今すぐDeFi投資を始めてみたいと思った時に、何から手をつければよいか。まずは前提となる知識を頭に入れておこう。用語が従来の金融とまるで違うので、よくあるDeFi投資の用語や、ネット上にあふれるDeFiサービスとはどのようなものかを、わかりやすくまとめた。
本質は既存の〝金融〟と同じで「仮想通貨の融通」
「イールドファーミング」が稼ぎ方の基本
資金が余っている人から不足している人へ融通するという、金融の本質はDeFiでも変わらない。しかし従来の金融とは異なりDeFi預金、DeFi証券、DeFiカードローンといった言葉は見かけない。代わりに「イールドファーミング」という言葉をよく目にする。これは、仮想通貨をDeFiサービスに預けることで利息や手数料収入を得るという仕組みで、仮想通貨で行なう預金や投資を一緒くたに表わす。DeFi投資では基本となる手法は以下の3つだ。
まずは基本となる3つの手法を理解しよう
(1)レンディング 仮想通貨を貸し出して稼ぐ
(2)ステーキング 取引承認の投票権で稼ぐ
(3)流動性マイニング 仮想通貨同士の両替手数料で稼ぐ
この3手法の中でステーキングが一番イメージしづらい。仮想通貨取引をブロックチェーン上に記録する時に、データが正しいかネットワーク参加者によって、承認投票が必要になる。この作業をステーキングといい、参加者には報酬がもらえる仕組みだ。
なぜイーサリアム(ETH)やバイナンスコイン(BNB)がDeFiサービスによく出てくるのか?

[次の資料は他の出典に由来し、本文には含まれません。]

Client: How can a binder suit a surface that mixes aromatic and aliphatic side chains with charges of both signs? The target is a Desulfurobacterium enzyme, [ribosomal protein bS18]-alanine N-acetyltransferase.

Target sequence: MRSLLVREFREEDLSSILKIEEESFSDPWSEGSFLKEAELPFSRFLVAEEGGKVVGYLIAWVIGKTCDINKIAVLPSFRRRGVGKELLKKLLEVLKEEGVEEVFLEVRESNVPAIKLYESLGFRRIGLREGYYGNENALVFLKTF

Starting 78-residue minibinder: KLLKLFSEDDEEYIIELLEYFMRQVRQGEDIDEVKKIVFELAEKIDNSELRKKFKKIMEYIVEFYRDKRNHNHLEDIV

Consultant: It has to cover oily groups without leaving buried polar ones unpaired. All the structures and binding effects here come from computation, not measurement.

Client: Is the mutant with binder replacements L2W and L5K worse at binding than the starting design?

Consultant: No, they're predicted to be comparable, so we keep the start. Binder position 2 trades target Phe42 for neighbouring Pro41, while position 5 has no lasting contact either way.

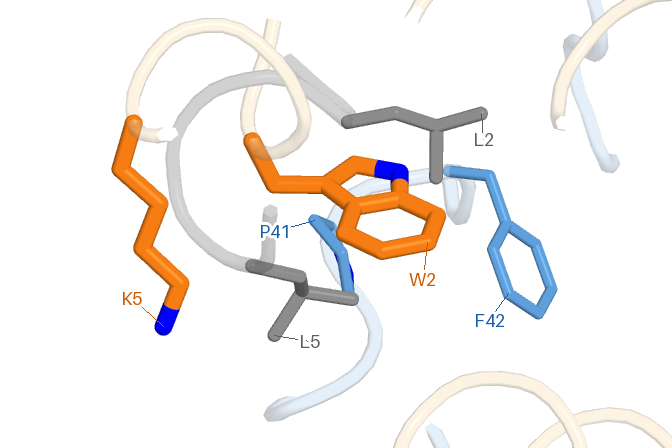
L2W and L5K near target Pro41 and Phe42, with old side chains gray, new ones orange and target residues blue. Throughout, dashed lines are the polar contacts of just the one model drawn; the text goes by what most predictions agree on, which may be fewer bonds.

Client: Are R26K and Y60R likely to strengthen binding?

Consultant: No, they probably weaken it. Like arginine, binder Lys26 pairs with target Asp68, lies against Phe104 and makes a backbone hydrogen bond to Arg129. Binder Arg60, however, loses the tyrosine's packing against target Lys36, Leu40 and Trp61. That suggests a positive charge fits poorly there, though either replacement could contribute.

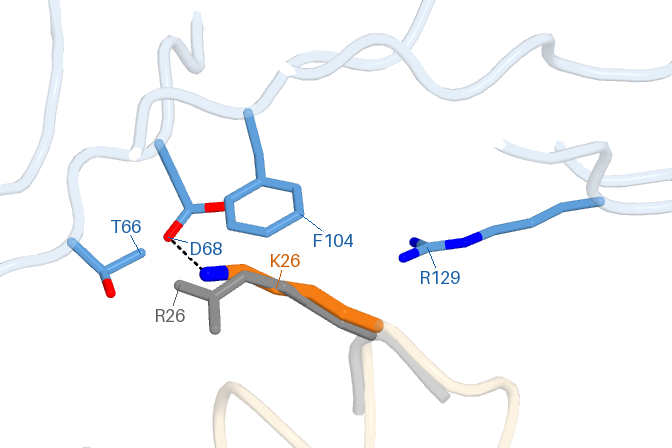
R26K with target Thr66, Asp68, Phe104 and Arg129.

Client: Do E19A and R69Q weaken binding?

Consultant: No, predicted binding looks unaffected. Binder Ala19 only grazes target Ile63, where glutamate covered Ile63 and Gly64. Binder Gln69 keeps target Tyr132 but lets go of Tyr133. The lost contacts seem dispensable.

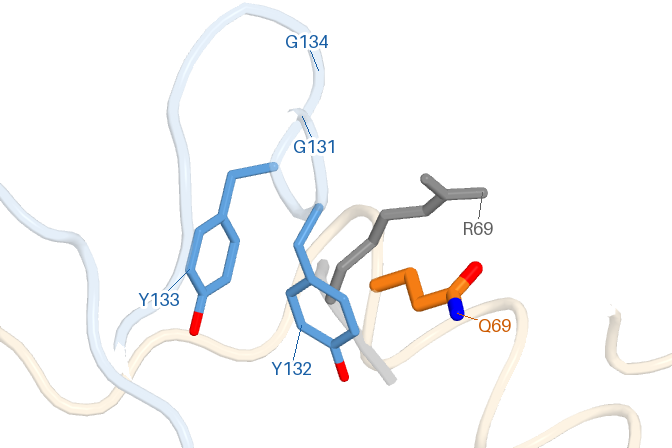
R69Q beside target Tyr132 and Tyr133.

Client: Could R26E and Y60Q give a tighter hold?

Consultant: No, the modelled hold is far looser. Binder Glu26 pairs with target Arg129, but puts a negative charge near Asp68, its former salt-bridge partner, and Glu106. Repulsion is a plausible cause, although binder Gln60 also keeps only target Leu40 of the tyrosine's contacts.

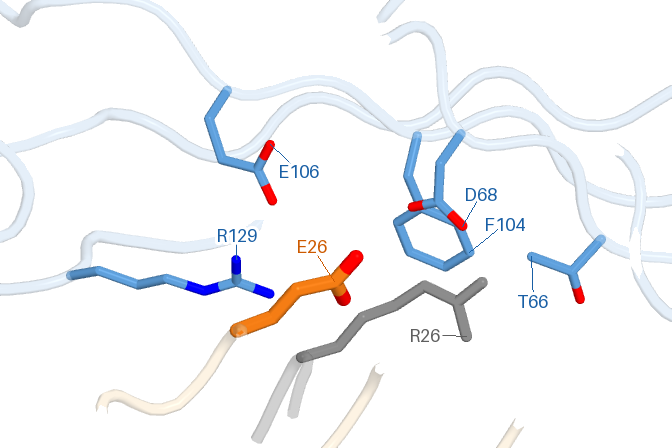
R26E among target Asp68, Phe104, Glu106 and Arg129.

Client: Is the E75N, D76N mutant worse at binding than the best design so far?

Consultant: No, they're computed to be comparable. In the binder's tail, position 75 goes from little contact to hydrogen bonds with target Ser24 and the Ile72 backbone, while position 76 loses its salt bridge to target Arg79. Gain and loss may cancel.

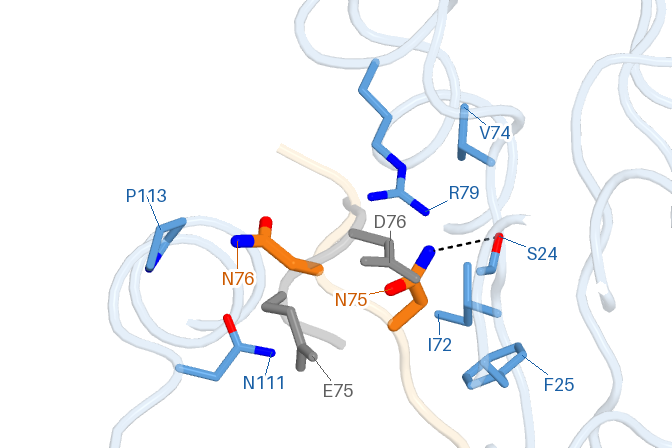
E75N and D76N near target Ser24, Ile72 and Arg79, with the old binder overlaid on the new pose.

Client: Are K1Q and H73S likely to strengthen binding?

「スマートコントラクト」がDeFiを形作るすべての礎
管理者が不在のDeFiで、利息が正しく受け取れるのだろうかという不安を解消するのが「スマートコントラクト」という技術だ。スマートコンラクトは「ブロックチェーンに記録されている取引データと連動して、指定期日になったら利息を支払う」といった契約事をプログラミングでき、期日になったら支払いを自動実行してくれる。
●スマートコントラクトのイメージ
金融サービスにとどまらず、物やサービス提供の対価を支払うという契約の基本原則をプログラミングし、自動で履行される。
DeFiで稼ぐために準備するものは?
DeFi投資を始めるにあたって必要なものは右に記した2つだ。実は、仮想通貨投資や、最近話題となっているNFT投資と共通している。DeFiの取引では、手数料の支払いから投資金の準備まですべて仮想通貨で行なうのだが、手数料に使える仮想通貨はDeFiサービスによって異なってくるため、対応する仮想通貨の準備が必要だ。
仮想通貨やNFT取引と同じものが必要
(1)メタマスクなどの仮想通貨ウォレット
(2)イーサリアムやバイナンスコインなどのDeFi取引で使う仮想通貨
主なDeFiサービスの一覧
前述した3手法で投資できるDeFiサービスは無数にあると言っても過言ではない。その中では分散型取引所(DEX)というサービスでの投資がメジャーだ。以下に掲載したものは比較的知名度が高く、初心者でも試しやすい。各サービスとも独自の仮想通貨を発行しており、サービスを利用することでもらえる場合もある。利用者が増えるほどその価格が上昇するため、利息収入と合わせて利益の二重取りができるかもしれない。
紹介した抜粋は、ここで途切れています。